### RECORDS FOR THIS EXERCISE ###

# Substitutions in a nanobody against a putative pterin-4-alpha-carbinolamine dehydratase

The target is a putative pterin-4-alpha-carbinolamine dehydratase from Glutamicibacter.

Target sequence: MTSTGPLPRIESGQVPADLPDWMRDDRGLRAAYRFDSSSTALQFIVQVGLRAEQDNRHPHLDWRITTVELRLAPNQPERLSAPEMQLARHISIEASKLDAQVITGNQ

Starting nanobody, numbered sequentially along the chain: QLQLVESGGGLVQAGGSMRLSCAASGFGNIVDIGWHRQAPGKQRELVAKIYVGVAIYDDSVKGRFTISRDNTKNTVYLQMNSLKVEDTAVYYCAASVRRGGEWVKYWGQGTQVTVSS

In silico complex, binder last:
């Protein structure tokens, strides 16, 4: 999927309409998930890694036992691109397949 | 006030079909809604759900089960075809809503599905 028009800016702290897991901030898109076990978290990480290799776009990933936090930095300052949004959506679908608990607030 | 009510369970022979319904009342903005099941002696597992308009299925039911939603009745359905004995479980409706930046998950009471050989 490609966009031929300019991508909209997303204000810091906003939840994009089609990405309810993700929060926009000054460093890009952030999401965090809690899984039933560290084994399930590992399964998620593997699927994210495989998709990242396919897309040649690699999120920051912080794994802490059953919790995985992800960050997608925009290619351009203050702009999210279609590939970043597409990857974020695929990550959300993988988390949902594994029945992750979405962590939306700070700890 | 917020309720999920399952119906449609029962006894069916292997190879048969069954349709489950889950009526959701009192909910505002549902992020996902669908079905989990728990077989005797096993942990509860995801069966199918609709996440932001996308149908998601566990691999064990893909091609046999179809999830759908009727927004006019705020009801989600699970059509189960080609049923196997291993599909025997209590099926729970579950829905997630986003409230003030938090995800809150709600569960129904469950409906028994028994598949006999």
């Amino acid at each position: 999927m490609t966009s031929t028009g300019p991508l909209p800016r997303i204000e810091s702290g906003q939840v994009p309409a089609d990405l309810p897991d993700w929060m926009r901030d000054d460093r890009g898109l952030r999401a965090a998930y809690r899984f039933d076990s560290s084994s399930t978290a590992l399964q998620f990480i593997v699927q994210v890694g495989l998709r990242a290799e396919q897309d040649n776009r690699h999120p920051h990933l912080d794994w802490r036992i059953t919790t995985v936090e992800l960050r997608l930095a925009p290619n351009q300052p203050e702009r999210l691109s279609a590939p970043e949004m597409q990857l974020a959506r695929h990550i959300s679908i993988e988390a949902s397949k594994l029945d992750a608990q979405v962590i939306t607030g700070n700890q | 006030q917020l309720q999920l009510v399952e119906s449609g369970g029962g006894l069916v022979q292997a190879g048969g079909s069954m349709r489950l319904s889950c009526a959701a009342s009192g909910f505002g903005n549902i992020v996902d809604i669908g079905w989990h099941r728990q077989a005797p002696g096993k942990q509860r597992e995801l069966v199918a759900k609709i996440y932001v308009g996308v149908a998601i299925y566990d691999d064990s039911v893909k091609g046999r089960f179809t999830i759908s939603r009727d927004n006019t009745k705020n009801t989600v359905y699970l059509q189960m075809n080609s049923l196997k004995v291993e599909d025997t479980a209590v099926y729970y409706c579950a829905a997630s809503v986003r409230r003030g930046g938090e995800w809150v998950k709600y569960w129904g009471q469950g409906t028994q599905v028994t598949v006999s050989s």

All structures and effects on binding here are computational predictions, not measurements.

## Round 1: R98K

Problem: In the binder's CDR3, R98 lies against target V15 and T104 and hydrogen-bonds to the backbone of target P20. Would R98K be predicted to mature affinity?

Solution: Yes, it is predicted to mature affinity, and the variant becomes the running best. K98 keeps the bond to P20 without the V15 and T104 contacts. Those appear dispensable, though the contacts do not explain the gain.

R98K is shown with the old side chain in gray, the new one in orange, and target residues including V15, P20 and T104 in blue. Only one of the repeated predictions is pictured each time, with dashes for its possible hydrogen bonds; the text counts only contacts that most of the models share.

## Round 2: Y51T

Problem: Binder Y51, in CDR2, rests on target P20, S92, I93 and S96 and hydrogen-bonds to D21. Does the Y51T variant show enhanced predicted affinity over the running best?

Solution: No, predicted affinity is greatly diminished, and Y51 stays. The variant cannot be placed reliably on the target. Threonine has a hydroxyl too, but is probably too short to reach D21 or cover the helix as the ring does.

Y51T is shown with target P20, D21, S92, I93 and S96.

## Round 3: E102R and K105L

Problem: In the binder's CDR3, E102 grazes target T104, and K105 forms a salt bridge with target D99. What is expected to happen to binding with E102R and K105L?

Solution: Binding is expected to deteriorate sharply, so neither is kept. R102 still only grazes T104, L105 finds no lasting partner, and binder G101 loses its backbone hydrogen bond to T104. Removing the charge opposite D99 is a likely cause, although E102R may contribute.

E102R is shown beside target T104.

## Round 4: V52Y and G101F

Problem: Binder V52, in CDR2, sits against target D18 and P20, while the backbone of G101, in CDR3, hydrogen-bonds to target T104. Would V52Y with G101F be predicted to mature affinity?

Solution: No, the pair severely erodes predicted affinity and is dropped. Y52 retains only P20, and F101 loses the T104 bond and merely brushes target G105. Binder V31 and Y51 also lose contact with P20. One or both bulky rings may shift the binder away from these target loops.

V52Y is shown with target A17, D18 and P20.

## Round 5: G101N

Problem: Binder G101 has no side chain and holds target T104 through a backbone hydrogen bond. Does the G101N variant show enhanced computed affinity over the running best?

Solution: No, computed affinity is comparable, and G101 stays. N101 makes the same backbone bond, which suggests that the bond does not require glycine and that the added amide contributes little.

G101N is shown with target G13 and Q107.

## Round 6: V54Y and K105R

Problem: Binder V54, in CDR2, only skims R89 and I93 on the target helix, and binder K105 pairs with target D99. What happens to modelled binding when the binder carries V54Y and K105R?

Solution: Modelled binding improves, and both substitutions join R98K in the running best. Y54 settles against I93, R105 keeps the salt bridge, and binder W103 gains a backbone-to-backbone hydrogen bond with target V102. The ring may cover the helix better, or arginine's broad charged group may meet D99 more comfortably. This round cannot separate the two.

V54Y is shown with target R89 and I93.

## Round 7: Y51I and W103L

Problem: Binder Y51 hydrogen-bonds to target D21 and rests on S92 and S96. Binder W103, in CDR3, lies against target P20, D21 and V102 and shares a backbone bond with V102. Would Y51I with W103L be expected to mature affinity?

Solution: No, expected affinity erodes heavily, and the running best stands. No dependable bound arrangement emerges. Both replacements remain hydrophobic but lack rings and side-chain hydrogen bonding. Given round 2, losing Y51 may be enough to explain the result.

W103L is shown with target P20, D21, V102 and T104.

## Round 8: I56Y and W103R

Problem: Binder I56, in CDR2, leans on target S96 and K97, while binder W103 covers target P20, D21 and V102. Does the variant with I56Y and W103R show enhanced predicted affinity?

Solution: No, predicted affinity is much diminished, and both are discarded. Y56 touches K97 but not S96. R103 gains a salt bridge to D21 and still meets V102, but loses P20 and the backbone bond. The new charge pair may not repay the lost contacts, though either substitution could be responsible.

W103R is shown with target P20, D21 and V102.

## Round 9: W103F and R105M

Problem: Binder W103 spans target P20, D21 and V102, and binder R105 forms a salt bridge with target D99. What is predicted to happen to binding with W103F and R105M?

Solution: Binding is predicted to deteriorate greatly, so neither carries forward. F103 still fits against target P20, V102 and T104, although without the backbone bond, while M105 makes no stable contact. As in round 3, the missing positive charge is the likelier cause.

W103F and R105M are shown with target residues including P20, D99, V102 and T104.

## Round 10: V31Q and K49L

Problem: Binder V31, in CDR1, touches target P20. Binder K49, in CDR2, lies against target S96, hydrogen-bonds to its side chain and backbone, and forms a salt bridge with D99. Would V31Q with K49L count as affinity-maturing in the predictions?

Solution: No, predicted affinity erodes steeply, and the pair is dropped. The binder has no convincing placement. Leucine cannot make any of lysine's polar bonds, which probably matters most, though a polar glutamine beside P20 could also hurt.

###

> **AIM OF THE EXERCISE**:
Exact copies of the lines from the one containing "Problem: Binder Y51 hydrogen-bonds" through the final line of the records are all the answer should hold.

> **REPLY**:
Problem: Binder Y51 hydrogen-bonds to target D21 and rests on S92 and S96. Binder W103, in CDR3, lies against target P20, D21 and V102 and shares a backbone bond with V102. Would Y51I with W103L be expected to mature affinity?

Solution: No, expected affinity erodes heavily, and the running best stands. No dependable bound arrangement emerges. Both replacements remain hydrophobic but lack rings and side-chain hydrogen bonding. Given round 2, losing Y51 may be enough to explain the result.

W103L is shown with target P20, D21, V102 and T104.

## Round 8: I56Y and W103R

Problem: Binder I56, in CDR2, leans on target S96 and K97, while binder W103 covers target P20, D21 and V102. Does the variant with I56Y and W103R show enhanced predicted affinity?

Solution: No, predicted affinity is much diminished, and both are discarded. Y56 touches K97 but not S96. R103 gains a salt bridge to D21 and still meets V102, but loses P20 and the backbone bond. The new charge pair may not repay the lost contacts, though either substitution could be responsible.

W103R is shown with target P20, D21 and V102.

## Round 9: W103F and R105M

Problem: Binder W103 spans target P20, D21 and V102, and binder R105 forms a salt bridge with target D99. What is predicted to happen to binding with W103F and R105M?

Solution: Binding is predicted to deteriorate greatly, so neither carries forward. F103 still fits against target P20, V102 and T104, although without the backbone bond, while M105 makes no stable contact. As in round 3, the missing positive charge is the likelier cause.

W103F and R105M are shown with target residues including P20, D99, V102 and T104.

## Round 10: V31Q and K49L

Problem: Binder V31, in CDR1, touches target P20. Binder K49, in CDR2, lies against target S96, hydrogen-bonds to its side chain and backbone, and forms a salt bridge with D99. Would V31Q with K49L count as affinity-maturing in the predictions?

Solution: No, predicted affinity erodes steeply, and the pair is dropped. The binder has no convincing placement. Leucine cannot make any of lysine's polar bonds, which probably matters most, though a polar glutamine beside P20 could also hurt.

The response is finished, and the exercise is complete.